Neglected Applications of Monolithic Structures: The Beginnings of Planar Chromatography with Mass Spectrometric Detection

Abstract

Thin layer chromatography (TLC) has been first reported by N. A. Izmailov and M. S. Schreiber in the late 1930s. The liquid mobile phase usually moves in pores of a layer supported by a rigid plate placed vertically in a simple container, e.g., a beaker. The flow is driven by capillary forces in the pores only and no sophisticated instrumentation is required. The individual components of the mixture are separated based on differences in their affinity for the solid stationary and the liquid mobile phases. The typical format of the stationary phase represents a thin layer coated on a glass, aluminium, or plastic plate. The porous sorbents can be silicon dioxide (silica), aluminium oxide (alumina), and cellulose, held together, e.g., with gypsum. The main advantages of TLC are the ease of carrying out the separations, which can also take place in parallel lines on the same plate, simple equipment, stationary phase for single use, static detection, and the possibility of archiving the separation result in a dried layer. However, the typical 100–250 μm thick layers are not well suited for combination of TLC with mass spectrometry (MS). This has led to the commercialization of ultrathin 10 μm thick monolithic silica layers.

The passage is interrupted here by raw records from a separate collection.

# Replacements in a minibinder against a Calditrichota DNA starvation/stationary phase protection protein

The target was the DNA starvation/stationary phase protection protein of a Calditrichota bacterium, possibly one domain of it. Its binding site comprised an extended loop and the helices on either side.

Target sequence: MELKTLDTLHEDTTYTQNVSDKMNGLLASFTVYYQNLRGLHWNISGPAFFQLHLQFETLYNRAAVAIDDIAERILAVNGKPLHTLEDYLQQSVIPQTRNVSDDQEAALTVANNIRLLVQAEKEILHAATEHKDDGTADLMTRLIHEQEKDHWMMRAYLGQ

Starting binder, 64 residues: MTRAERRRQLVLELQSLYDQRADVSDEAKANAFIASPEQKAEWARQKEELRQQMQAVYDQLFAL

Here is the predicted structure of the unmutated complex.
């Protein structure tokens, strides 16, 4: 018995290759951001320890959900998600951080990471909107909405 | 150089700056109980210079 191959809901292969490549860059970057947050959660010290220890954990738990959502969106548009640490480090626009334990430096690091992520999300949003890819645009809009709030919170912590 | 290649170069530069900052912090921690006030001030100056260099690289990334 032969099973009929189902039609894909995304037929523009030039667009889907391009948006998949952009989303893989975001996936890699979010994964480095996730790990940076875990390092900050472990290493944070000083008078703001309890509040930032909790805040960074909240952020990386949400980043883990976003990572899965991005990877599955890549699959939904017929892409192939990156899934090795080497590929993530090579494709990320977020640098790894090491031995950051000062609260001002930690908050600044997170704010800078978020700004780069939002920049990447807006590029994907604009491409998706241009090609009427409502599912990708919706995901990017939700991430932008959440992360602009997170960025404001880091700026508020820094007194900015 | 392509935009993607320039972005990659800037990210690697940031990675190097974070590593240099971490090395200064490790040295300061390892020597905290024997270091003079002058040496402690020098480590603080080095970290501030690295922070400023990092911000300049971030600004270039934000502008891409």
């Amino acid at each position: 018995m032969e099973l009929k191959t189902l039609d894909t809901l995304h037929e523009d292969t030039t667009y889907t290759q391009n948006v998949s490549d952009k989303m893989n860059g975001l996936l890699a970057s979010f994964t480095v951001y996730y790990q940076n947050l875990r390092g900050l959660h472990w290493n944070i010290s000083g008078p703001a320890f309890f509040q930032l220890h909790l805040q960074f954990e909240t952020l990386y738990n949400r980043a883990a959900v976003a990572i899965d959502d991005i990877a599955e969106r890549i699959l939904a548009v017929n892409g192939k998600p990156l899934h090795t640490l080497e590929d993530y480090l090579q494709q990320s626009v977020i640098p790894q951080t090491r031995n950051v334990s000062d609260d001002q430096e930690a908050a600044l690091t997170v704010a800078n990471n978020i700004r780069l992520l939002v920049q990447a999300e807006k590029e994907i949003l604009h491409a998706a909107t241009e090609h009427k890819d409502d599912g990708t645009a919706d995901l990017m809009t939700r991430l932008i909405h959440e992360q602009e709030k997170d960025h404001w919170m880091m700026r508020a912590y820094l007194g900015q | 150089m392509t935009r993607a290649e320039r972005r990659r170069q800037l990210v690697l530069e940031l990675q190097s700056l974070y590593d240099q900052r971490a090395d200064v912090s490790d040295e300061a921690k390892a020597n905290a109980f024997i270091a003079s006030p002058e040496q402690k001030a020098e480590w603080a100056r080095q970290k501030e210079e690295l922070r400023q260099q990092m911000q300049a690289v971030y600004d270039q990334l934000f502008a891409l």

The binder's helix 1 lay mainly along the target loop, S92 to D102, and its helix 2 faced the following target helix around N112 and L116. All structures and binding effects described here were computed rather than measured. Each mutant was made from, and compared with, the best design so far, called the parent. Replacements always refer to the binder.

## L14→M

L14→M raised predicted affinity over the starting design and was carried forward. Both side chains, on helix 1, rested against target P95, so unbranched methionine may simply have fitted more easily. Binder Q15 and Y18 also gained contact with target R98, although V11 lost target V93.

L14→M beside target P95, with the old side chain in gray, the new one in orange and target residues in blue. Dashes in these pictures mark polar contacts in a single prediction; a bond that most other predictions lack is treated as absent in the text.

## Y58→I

Unfortunately, their production was soon discontinued. Alternative solutions to that problem originated from the academic environment. In one approach, the layers were formed from nanofibers prepared by electrospinning. Alternatively, the layers were porous monolithic polymers produced by polymerization in situ and a variety of separations of both small and large molecules was demonstrated. The use of MS detection then enabled determination of molecular mass of the compounds in the separated spots. Although preparation of the thin monolithic layers originally appeared straightforward, some unexpected problems had to be solved. This review details issues related to the history of the monolithic TLC and presents approaches leading to well behaving layers suitable for the desired separations.